* **WHAT YOU SHOULD DO**
Every line with "added" in it should be copied from the data.

[Data records]
-- Opening Marker --
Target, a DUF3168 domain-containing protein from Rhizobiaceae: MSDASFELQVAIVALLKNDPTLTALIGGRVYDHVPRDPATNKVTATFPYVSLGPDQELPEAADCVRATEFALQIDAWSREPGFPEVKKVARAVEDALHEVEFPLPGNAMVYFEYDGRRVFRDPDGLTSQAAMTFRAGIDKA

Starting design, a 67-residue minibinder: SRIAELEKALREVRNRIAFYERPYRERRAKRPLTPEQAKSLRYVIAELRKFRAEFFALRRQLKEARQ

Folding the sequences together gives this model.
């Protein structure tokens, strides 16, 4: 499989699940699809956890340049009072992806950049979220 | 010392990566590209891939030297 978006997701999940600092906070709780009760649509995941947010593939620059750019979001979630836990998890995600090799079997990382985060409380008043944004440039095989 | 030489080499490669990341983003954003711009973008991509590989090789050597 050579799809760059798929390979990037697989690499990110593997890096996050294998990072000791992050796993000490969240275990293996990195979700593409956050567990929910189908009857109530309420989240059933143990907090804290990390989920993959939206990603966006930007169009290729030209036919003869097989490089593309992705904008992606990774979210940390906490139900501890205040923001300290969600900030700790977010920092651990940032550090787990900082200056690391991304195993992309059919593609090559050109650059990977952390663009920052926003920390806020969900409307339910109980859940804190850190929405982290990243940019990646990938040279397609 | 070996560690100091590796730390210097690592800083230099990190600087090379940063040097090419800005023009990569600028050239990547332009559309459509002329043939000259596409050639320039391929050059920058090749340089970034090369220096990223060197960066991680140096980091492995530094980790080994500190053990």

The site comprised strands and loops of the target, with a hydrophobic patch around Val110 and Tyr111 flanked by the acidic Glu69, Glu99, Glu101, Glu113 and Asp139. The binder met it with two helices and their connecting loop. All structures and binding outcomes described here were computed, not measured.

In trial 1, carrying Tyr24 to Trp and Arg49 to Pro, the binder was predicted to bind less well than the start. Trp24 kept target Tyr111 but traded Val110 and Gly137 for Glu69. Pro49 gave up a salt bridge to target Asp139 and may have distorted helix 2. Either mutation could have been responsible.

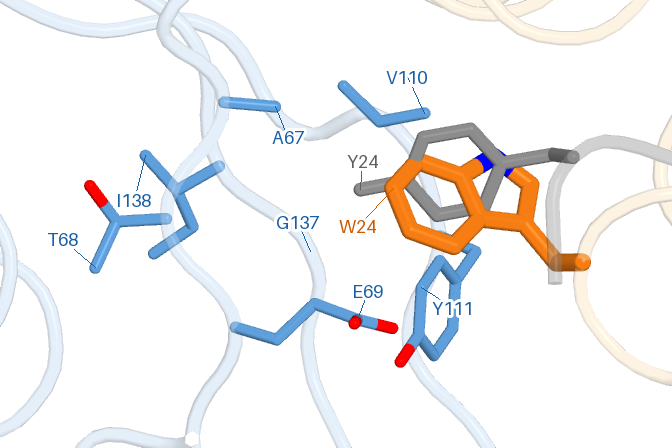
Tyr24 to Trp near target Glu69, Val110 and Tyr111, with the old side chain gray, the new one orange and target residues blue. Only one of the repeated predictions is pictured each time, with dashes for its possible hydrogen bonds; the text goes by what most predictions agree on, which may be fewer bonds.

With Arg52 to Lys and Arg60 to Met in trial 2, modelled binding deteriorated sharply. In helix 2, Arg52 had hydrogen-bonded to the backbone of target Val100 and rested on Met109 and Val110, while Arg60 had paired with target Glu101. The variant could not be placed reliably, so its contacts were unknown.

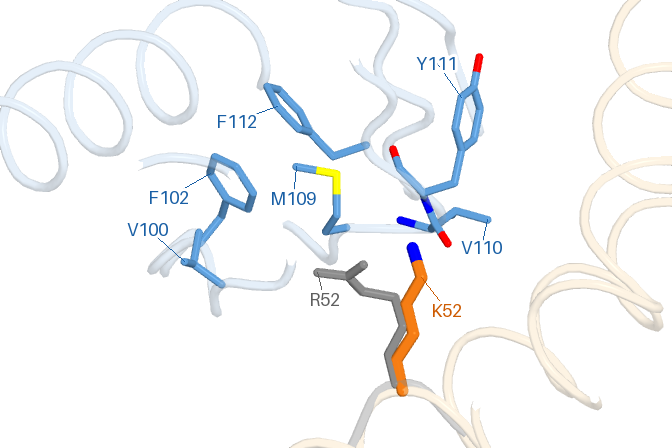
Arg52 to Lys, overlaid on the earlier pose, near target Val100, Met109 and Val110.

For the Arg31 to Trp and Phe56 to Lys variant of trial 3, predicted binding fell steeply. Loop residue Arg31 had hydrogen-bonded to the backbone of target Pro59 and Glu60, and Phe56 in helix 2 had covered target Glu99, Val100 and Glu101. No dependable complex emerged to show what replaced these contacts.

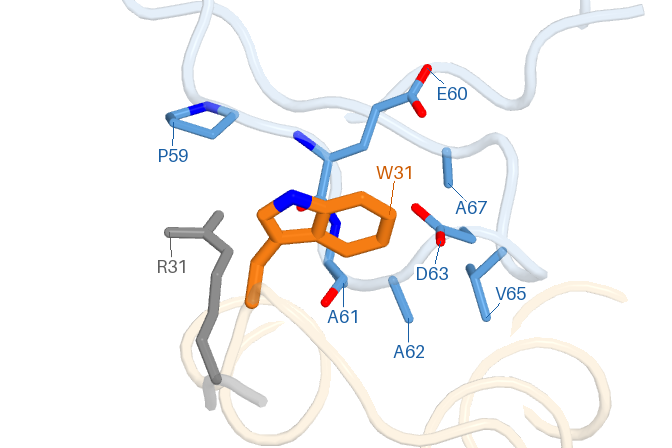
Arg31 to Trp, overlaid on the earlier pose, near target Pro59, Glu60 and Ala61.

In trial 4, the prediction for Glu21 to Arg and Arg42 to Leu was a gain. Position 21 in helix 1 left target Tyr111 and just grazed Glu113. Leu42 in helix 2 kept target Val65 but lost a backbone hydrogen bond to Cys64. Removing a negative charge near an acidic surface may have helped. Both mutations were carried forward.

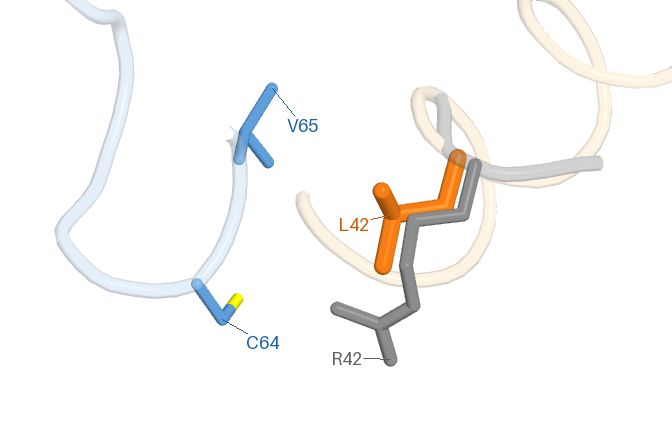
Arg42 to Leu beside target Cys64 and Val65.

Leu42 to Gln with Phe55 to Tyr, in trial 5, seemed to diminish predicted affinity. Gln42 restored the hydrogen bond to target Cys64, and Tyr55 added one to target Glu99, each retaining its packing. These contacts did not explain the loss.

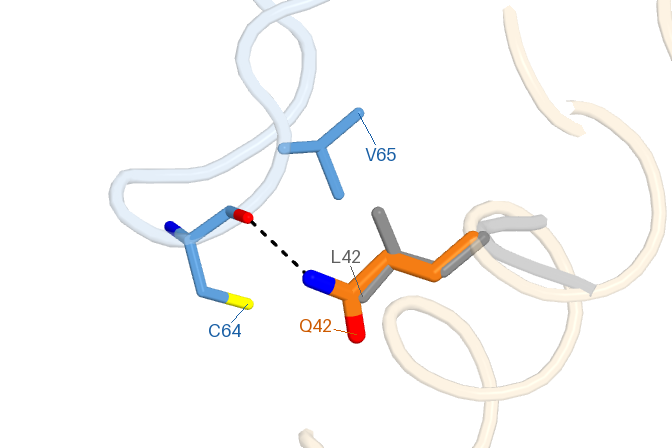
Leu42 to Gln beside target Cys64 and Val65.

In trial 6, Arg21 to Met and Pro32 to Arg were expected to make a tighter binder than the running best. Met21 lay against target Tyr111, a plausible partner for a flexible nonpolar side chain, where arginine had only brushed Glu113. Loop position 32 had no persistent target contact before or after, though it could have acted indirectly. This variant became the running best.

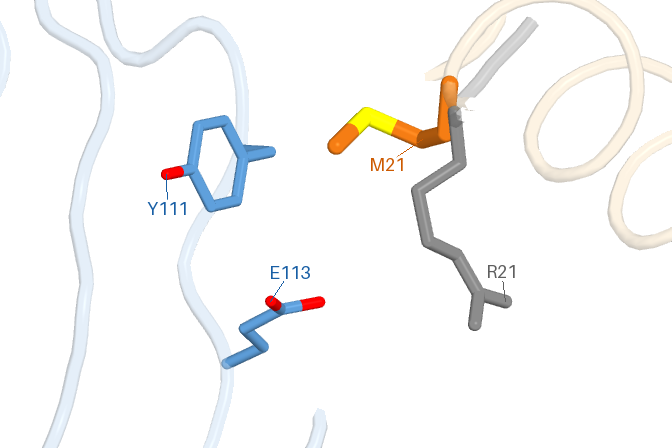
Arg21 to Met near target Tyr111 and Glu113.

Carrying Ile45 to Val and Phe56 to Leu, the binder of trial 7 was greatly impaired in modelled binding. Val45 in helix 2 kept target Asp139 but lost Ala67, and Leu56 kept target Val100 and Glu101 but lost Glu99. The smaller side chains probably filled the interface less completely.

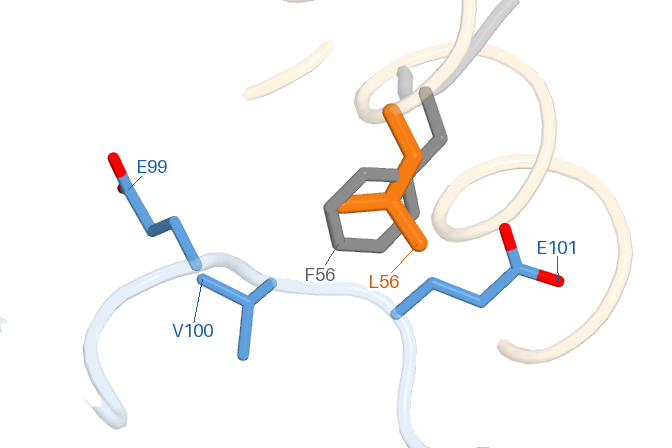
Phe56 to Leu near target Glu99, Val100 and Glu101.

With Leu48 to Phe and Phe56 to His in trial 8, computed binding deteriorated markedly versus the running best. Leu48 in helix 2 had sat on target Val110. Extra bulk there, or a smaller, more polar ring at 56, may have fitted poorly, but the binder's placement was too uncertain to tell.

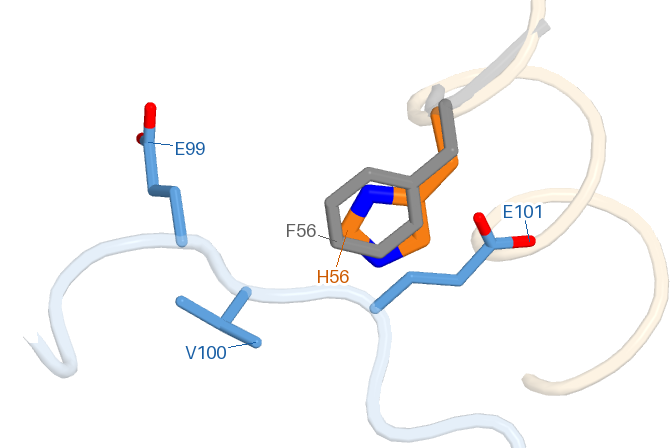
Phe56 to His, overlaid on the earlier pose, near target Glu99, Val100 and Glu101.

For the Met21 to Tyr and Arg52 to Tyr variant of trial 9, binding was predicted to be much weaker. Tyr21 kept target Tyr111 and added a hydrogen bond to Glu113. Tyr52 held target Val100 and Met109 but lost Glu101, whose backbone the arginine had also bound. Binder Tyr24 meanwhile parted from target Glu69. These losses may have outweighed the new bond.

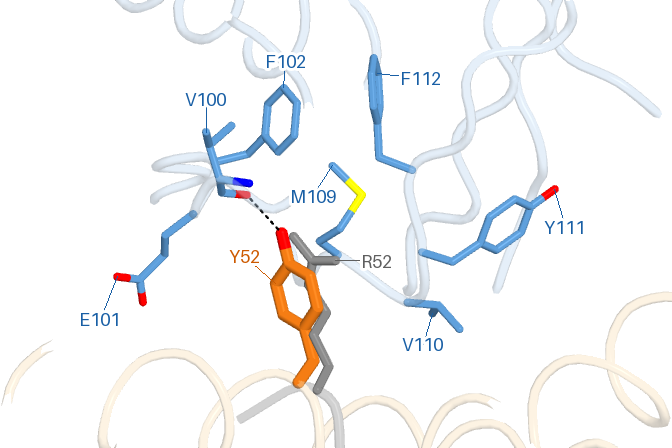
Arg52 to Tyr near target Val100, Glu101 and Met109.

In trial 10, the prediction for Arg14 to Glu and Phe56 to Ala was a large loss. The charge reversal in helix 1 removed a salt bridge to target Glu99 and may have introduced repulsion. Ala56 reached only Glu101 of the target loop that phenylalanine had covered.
-- Closing Marker --
-- Opening Marker --
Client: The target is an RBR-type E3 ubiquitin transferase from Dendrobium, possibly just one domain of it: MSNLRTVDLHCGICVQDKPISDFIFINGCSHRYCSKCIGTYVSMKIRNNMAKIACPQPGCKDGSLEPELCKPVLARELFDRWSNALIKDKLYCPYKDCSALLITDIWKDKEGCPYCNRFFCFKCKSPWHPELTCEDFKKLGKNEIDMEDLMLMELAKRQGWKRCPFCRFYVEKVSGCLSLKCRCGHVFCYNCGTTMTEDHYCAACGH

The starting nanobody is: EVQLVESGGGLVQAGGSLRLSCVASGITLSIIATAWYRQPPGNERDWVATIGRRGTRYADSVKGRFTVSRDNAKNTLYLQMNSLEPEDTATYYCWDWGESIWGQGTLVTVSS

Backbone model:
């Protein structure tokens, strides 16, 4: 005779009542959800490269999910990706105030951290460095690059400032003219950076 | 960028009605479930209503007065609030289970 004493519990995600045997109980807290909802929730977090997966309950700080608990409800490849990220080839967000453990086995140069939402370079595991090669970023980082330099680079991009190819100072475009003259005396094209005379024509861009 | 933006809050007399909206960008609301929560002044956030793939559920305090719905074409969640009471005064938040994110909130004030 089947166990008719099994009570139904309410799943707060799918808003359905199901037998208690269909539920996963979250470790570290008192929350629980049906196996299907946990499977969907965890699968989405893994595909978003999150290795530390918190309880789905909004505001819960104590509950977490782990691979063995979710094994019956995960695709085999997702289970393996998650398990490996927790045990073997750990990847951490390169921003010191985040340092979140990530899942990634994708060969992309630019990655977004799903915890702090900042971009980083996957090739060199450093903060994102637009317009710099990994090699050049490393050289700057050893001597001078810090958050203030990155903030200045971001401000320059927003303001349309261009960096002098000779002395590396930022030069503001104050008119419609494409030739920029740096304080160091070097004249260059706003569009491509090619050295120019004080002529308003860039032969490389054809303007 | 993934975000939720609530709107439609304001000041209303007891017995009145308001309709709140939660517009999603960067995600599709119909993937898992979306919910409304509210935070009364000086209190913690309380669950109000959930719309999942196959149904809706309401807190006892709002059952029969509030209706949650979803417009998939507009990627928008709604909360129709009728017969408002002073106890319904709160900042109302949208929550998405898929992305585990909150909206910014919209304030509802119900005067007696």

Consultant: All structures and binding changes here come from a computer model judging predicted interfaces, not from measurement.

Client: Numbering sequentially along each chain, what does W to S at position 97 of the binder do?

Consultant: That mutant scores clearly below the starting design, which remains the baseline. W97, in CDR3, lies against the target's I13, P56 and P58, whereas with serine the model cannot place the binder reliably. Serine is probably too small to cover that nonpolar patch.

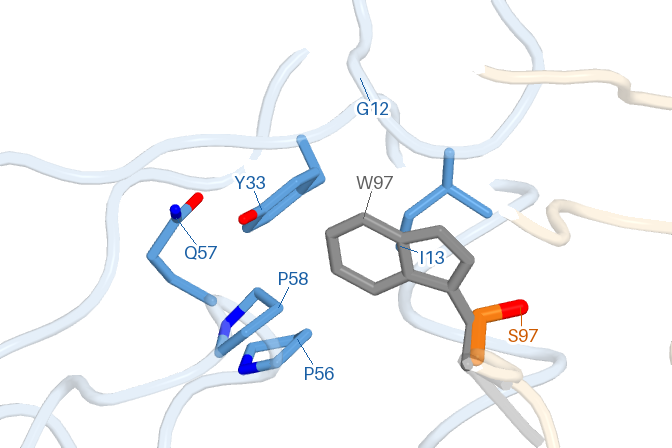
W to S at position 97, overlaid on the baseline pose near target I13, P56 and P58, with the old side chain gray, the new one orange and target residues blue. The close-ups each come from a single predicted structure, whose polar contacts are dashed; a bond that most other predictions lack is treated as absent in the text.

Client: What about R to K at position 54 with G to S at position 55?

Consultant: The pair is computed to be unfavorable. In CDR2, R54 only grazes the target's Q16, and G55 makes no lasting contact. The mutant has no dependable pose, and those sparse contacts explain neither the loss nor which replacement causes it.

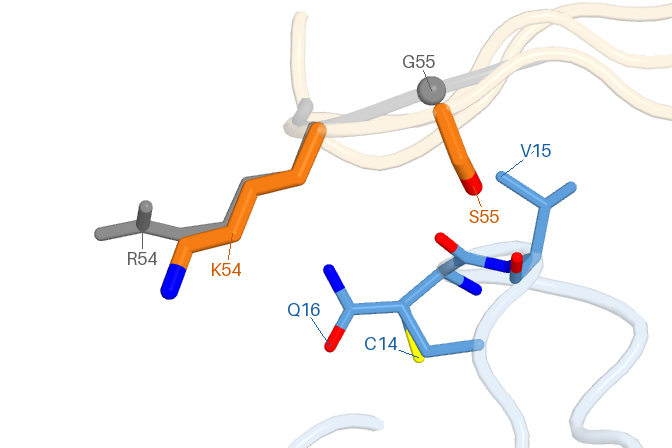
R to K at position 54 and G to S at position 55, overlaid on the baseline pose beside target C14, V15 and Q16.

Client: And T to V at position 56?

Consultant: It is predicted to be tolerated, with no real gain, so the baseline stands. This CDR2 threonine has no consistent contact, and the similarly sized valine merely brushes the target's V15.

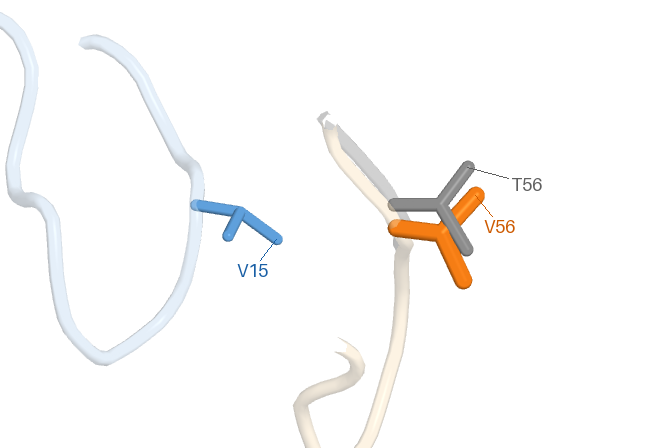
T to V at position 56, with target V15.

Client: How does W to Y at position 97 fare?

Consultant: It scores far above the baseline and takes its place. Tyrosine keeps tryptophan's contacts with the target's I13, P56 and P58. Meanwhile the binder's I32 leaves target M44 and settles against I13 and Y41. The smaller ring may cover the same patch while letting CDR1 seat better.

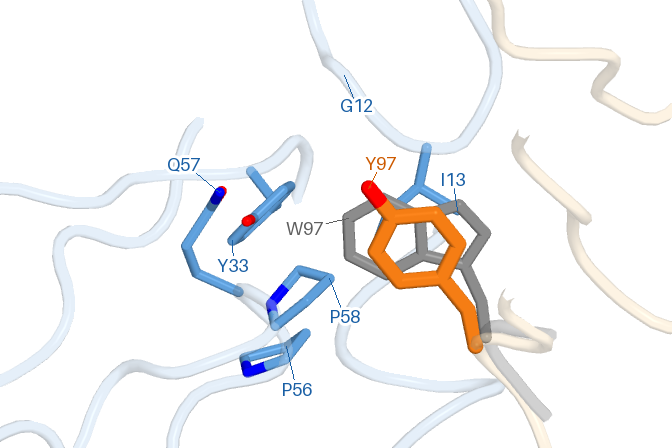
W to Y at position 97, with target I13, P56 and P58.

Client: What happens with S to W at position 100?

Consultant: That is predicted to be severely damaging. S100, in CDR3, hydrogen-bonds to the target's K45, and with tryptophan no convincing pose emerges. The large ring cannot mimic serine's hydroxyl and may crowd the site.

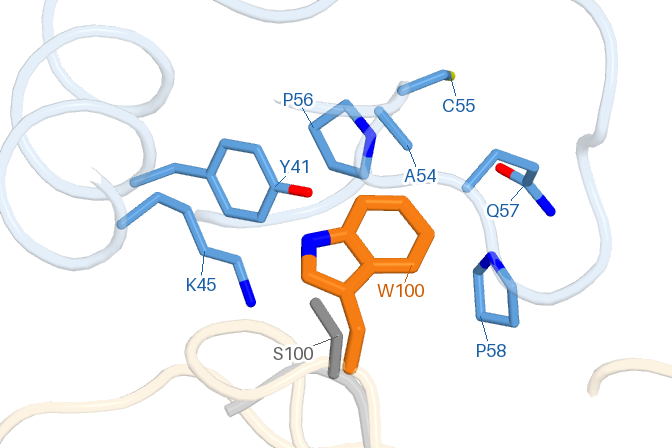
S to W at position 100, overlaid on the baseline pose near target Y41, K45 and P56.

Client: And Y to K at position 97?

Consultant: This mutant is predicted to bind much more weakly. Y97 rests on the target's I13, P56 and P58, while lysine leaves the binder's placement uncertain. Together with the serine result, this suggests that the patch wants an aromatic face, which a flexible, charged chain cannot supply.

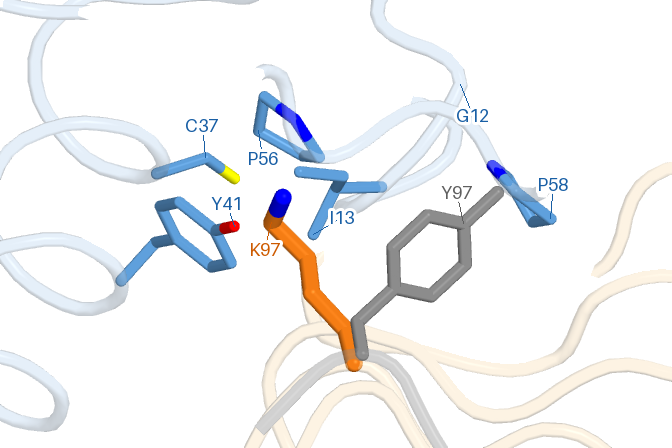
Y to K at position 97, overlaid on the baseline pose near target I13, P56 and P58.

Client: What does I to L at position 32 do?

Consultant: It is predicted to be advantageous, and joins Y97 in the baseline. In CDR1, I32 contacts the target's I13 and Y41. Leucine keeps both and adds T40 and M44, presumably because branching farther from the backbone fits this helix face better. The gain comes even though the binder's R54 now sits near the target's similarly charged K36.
-- Closing Marker --
* **WRITTEN SOLUTION**
Leu42 to Gln with Phe55 to Tyr, in trial 5, seemed to diminish predicted affinity. Gln42 restored the hydrogen bond to target Cys64, and Tyr55 added one to target Glu99, each retaining its packing. These contacts did not explain the loss.
For the Met21 to Tyr and Arg52 to Tyr variant of trial 9, binding was predicted to be much weaker. Tyr21 kept target Tyr111 and added a hydrogen bond to Glu113. Tyr52 held target Val100 and Met109 but lost Glu101, whose backbone the arginine had also bound. Binder Tyr24 meanwhile parted from target Glu69. These losses may have outweighed the new bond.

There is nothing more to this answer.